Media Summary
Quartet meeting ends without breakthrough
The main item of Middle East related coverage in the UK media today is US anger with Syria following an attack by supporters of the Assad regime on the US Embassy in Damascus yesterday. In other stories, the Guardian, Daily Telegraph, Times, Independent and BBC Online note the passing of a controversial bill in the Knesset which would make support for a boycott against Israel or any group located within its territory, including the West Bank, a civil offense. The Guardian has an additional item on claims by the parents of Rachel Corrie, a pro-Palestinian activist killed in Gaza, that the IDF withheld video evidence related to her death. The paper also notes barbs between Israeli, Arab and Iranian representatives at a EU nuclear meeting. The Independent and Financial Times note remarks by US Secretary of Defense Leon Panetta criticizing Iran’s backing of Shia groups in Iraq, who are targeting US troops. The Glasgow Herald reports that a number of senior Jewish academics in Scotland have resigned from the lecturers’ union UCU, because of the union’s opposition to EU guidelines on anti-Semitism. The Financial Times runs a piece on the growing role of sectarianism in Arab protest movements. Reuters reports on the re-emergence of protests in Egypt. BBC Online has additional pieces on the scheduled release of British protesters held in Ben-Gurion airport, and plans by a Palestinian brewery to expand abroad. Sky News Online is currently reporting on an attack on a gas pipeline in Sinai bringing gas to Israel and Jordan. The Independent notes that former Israeli President Moshe Katzav is now suspected of harassing a witness in the case that saw him convicted of rape. The Daily Telegraph notes that Islamist leader Sheikh Raed Salah was allowed into Britain despite a ban on his entry, because information about him was misdirected to the wrong terminal at Heathrow.

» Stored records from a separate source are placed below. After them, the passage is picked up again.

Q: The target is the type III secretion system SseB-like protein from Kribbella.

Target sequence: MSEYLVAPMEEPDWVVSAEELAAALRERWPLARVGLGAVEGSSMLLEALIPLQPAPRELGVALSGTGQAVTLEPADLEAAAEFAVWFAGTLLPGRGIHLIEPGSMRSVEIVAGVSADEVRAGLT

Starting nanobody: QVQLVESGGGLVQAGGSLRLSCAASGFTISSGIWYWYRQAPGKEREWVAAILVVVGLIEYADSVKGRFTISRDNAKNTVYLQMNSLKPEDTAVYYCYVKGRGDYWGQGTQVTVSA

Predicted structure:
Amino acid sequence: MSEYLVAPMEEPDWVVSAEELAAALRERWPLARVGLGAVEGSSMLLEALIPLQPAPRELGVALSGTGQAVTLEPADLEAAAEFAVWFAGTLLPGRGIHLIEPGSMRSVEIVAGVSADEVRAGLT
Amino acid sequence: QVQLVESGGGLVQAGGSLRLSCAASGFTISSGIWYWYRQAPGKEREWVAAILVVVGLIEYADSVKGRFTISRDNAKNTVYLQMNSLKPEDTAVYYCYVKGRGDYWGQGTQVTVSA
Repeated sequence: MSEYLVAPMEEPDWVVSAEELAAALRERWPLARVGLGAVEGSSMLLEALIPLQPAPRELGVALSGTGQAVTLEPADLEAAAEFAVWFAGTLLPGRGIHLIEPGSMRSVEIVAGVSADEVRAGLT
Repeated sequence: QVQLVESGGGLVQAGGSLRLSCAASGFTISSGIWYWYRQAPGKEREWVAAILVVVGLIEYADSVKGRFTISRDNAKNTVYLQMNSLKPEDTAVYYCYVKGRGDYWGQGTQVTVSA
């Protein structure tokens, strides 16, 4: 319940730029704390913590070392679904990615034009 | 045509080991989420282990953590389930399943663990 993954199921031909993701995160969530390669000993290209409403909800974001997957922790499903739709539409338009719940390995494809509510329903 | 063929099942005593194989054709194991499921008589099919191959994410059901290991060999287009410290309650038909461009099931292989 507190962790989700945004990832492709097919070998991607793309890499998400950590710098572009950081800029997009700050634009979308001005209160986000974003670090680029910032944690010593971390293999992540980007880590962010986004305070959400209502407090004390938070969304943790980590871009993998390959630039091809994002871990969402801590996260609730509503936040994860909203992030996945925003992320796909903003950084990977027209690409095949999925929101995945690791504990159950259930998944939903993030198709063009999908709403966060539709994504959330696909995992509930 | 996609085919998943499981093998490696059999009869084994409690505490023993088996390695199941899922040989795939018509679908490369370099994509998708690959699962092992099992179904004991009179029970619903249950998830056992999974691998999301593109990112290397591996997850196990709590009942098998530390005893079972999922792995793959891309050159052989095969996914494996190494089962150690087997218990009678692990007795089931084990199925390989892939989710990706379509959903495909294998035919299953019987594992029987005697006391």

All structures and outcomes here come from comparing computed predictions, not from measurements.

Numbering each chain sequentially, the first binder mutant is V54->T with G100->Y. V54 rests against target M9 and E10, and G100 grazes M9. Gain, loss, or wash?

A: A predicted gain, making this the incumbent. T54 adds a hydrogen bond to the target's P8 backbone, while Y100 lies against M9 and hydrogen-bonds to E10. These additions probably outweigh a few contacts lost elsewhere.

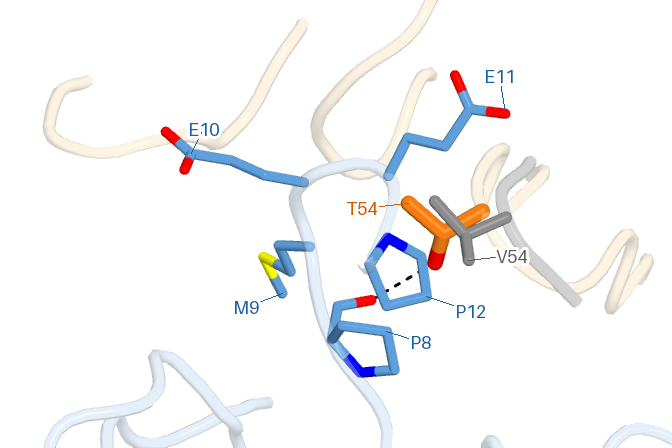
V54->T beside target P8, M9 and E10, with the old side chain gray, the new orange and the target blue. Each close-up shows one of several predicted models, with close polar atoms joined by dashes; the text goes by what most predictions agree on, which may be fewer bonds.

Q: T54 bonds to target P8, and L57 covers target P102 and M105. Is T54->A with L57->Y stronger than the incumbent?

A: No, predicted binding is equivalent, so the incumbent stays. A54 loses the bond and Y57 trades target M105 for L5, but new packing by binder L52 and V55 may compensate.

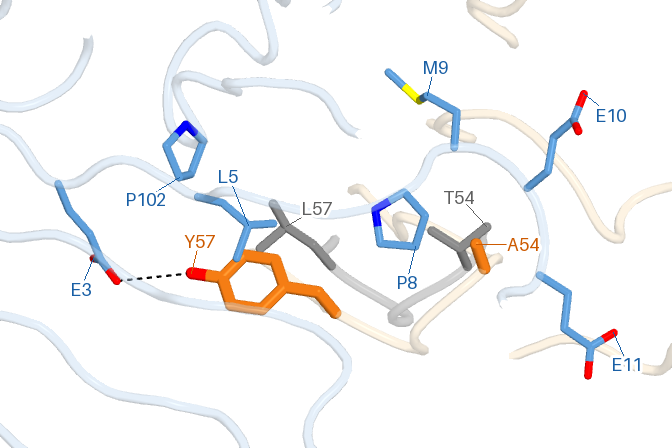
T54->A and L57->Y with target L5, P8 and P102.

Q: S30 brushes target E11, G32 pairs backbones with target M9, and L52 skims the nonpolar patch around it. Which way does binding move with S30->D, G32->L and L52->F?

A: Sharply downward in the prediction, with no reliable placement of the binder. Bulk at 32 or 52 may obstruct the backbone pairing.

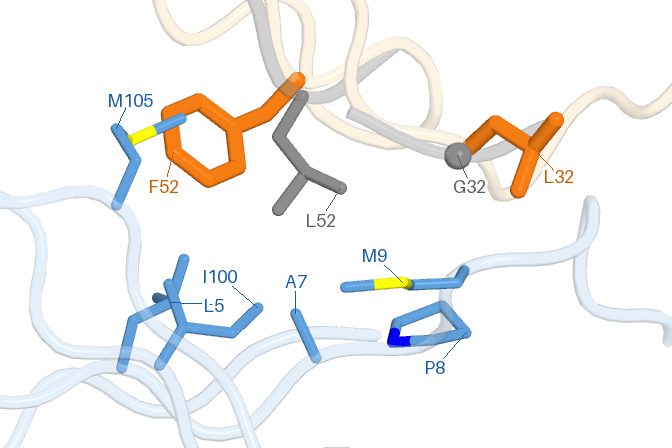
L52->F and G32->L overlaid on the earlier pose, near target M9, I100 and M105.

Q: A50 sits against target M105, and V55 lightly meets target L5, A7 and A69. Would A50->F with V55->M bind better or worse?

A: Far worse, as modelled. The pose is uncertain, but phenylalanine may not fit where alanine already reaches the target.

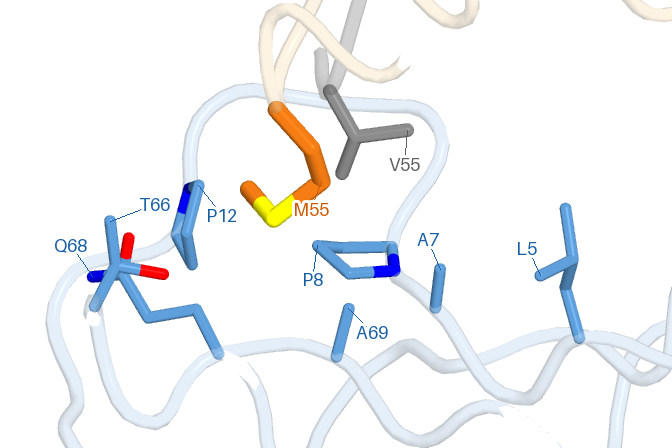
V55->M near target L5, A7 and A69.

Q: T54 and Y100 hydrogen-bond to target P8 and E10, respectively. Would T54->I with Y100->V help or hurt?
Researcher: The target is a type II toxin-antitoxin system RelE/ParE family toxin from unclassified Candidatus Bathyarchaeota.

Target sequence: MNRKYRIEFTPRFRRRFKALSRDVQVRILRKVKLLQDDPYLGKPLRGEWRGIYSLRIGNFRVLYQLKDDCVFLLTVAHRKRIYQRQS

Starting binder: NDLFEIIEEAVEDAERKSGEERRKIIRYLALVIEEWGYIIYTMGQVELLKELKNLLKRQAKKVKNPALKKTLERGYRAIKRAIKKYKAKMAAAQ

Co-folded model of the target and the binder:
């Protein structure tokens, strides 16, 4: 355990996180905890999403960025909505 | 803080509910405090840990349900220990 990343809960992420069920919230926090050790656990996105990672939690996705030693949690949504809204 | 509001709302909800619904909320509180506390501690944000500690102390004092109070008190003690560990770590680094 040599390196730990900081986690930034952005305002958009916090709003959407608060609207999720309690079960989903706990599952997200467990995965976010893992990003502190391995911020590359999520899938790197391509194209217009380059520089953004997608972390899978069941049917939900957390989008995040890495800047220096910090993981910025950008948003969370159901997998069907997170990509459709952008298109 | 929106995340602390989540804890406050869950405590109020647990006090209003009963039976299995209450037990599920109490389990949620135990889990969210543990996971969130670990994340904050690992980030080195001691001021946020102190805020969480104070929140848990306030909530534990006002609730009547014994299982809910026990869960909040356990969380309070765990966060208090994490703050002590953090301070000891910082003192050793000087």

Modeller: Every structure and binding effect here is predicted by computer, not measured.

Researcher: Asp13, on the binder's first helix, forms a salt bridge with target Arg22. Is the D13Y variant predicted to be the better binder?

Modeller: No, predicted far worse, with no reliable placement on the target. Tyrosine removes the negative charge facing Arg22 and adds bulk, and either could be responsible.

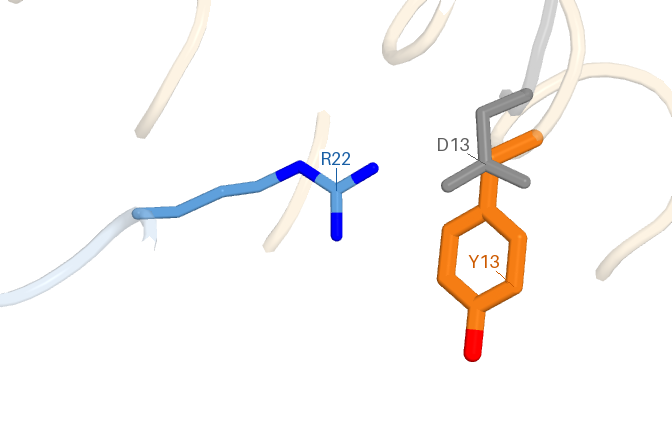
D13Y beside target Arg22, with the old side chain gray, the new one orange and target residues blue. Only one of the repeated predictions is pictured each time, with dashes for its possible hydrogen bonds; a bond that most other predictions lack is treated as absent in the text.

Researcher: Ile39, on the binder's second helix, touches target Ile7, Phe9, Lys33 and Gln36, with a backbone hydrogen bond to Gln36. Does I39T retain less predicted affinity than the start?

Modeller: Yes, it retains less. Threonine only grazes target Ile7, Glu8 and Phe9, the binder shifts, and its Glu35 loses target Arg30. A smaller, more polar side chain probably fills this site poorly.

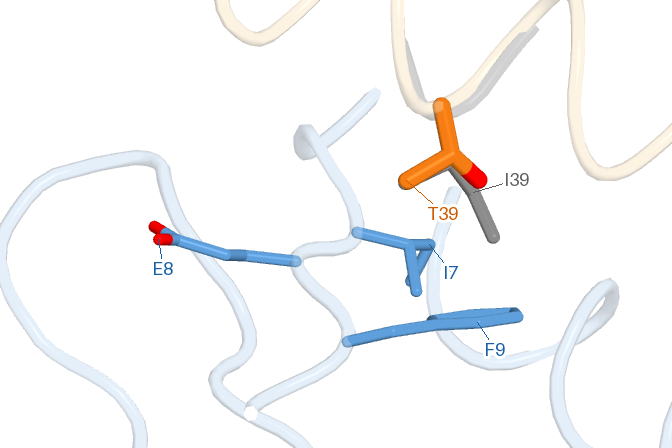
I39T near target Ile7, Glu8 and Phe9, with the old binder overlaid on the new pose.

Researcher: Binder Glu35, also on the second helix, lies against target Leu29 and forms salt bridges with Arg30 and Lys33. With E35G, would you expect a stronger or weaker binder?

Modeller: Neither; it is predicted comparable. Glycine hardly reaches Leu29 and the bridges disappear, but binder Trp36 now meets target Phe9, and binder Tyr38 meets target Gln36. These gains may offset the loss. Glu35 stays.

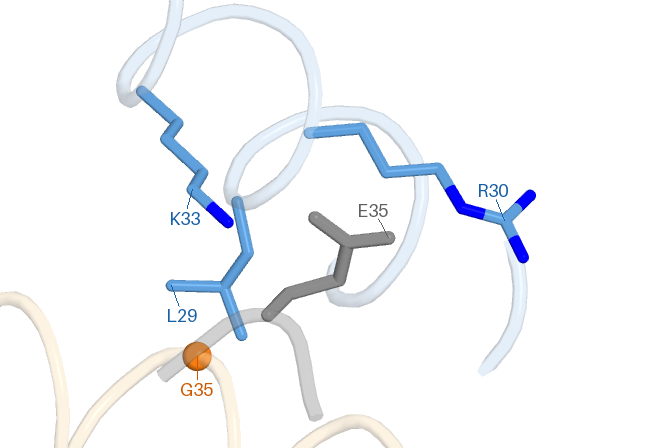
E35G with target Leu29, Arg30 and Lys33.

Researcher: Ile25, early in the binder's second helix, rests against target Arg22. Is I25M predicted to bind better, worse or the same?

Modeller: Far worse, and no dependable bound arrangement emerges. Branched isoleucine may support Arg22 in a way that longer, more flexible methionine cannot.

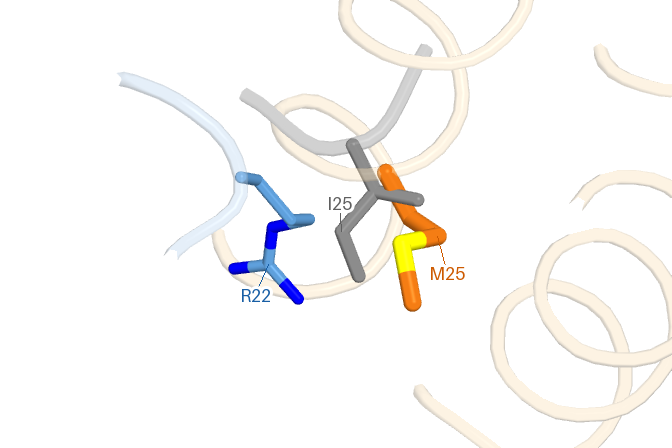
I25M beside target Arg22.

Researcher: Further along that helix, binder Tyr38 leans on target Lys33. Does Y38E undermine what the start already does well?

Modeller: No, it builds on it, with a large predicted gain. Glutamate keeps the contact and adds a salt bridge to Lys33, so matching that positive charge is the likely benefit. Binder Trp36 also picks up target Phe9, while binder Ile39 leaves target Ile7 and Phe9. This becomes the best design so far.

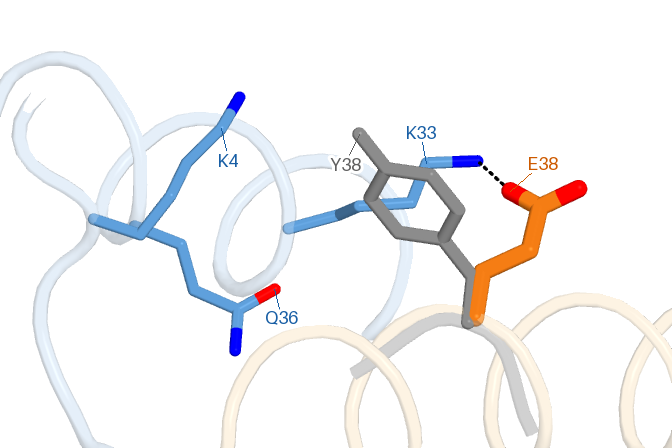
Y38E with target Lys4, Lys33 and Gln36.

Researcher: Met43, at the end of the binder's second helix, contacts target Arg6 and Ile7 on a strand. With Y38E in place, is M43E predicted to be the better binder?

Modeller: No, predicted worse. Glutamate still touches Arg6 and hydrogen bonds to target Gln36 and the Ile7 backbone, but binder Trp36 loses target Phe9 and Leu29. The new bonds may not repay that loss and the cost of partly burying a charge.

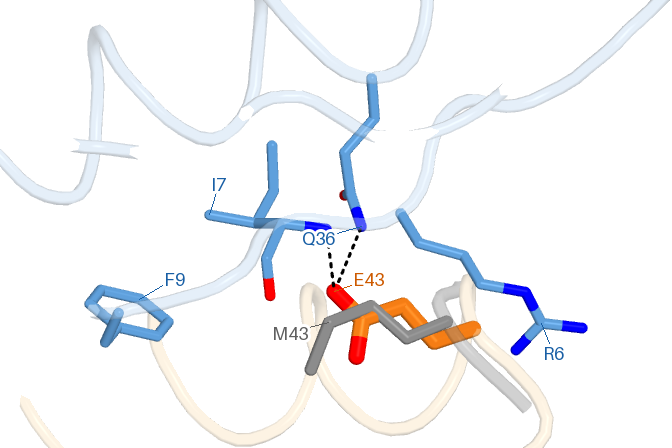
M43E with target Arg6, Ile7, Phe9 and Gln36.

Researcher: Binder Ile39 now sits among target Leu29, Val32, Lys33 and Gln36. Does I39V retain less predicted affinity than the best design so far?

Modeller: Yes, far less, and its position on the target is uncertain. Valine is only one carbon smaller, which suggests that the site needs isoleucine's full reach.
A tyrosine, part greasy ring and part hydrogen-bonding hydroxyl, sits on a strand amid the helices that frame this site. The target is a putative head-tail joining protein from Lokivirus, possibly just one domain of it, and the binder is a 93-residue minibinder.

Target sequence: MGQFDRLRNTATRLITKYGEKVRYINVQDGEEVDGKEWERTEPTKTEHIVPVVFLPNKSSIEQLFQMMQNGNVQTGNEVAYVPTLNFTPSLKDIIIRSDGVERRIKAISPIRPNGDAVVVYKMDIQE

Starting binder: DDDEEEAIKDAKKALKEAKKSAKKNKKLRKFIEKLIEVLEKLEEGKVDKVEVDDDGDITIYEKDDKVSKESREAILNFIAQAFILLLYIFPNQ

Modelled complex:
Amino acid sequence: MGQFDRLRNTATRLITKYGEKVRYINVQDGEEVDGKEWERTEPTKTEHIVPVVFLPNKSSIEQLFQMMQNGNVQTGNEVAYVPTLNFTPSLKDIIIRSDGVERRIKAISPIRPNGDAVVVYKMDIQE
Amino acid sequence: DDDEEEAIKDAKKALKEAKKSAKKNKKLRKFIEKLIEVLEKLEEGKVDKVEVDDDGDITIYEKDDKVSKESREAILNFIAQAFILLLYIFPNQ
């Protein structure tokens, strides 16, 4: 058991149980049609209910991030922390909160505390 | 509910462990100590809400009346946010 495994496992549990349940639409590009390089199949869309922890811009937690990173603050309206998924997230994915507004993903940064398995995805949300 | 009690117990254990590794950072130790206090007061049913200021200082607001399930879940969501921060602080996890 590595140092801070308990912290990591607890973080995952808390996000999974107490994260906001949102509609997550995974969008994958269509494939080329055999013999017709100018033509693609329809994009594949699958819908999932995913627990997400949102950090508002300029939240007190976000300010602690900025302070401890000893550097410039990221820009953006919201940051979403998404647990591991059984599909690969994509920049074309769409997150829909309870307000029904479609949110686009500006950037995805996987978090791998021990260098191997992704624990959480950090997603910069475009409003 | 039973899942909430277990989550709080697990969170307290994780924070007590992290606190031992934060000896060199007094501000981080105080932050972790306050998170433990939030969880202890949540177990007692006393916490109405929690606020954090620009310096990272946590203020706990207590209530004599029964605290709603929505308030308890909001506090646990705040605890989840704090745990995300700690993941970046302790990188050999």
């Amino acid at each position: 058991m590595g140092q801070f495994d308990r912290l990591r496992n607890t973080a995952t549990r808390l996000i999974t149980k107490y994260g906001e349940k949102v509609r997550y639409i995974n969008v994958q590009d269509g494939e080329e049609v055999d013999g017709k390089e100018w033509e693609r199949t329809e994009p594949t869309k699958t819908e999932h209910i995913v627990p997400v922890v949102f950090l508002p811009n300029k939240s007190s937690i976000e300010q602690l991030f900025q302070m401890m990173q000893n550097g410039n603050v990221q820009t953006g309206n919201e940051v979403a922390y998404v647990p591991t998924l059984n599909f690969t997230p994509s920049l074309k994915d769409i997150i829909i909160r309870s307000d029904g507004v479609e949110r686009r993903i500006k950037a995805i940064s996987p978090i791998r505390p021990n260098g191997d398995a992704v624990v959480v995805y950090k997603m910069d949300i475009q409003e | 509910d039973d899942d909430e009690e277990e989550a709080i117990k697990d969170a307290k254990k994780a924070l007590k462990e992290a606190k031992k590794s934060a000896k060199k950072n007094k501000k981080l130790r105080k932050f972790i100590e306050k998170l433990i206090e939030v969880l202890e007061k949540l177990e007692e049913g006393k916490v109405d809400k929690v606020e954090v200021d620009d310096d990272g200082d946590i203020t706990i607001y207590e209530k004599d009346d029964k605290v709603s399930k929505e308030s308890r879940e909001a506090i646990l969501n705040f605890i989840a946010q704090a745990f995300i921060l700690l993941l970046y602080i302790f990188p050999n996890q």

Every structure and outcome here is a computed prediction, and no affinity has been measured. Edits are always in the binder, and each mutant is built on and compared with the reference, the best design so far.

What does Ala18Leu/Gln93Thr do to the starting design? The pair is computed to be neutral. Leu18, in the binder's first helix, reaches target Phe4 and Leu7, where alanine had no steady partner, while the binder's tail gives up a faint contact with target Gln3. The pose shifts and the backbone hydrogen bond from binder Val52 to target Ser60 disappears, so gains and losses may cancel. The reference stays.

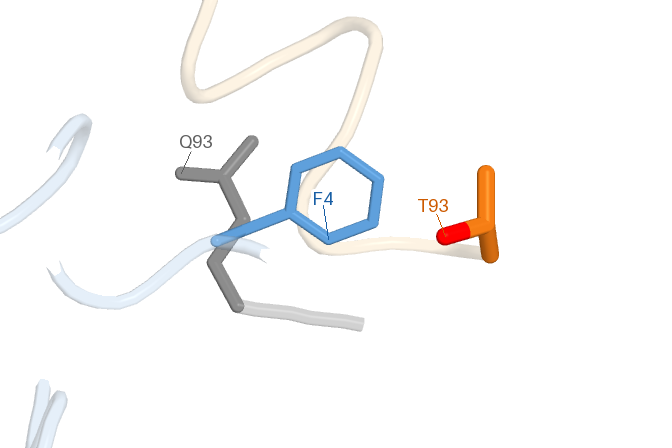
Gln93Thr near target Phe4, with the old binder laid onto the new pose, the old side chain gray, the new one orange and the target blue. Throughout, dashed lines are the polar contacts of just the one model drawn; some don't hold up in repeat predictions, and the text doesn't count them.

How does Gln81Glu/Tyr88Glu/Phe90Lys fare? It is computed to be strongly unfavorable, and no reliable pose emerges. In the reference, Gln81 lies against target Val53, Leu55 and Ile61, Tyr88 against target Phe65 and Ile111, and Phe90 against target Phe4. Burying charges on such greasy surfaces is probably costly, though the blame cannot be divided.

In the Israeli media, all news websites are reporting the attack on the Sinai gas pipeline this morning. All papers note the passing of the boycott bill in the Knesset yesterday. Haaretz, the Jerusalem Post and Ynetnews report on the inconclusive meeting of the Quartet in Washington yesterday. All papers also note US Secretary of State Hillary Clinton’s description of Syrian President Bashar Assad as ‘not indispensable.’ Maariv has an interview with former IDF Chief of Staff Dan Halutz, to mark the fifth anniversary of the outbreak of the Second Lebanon War.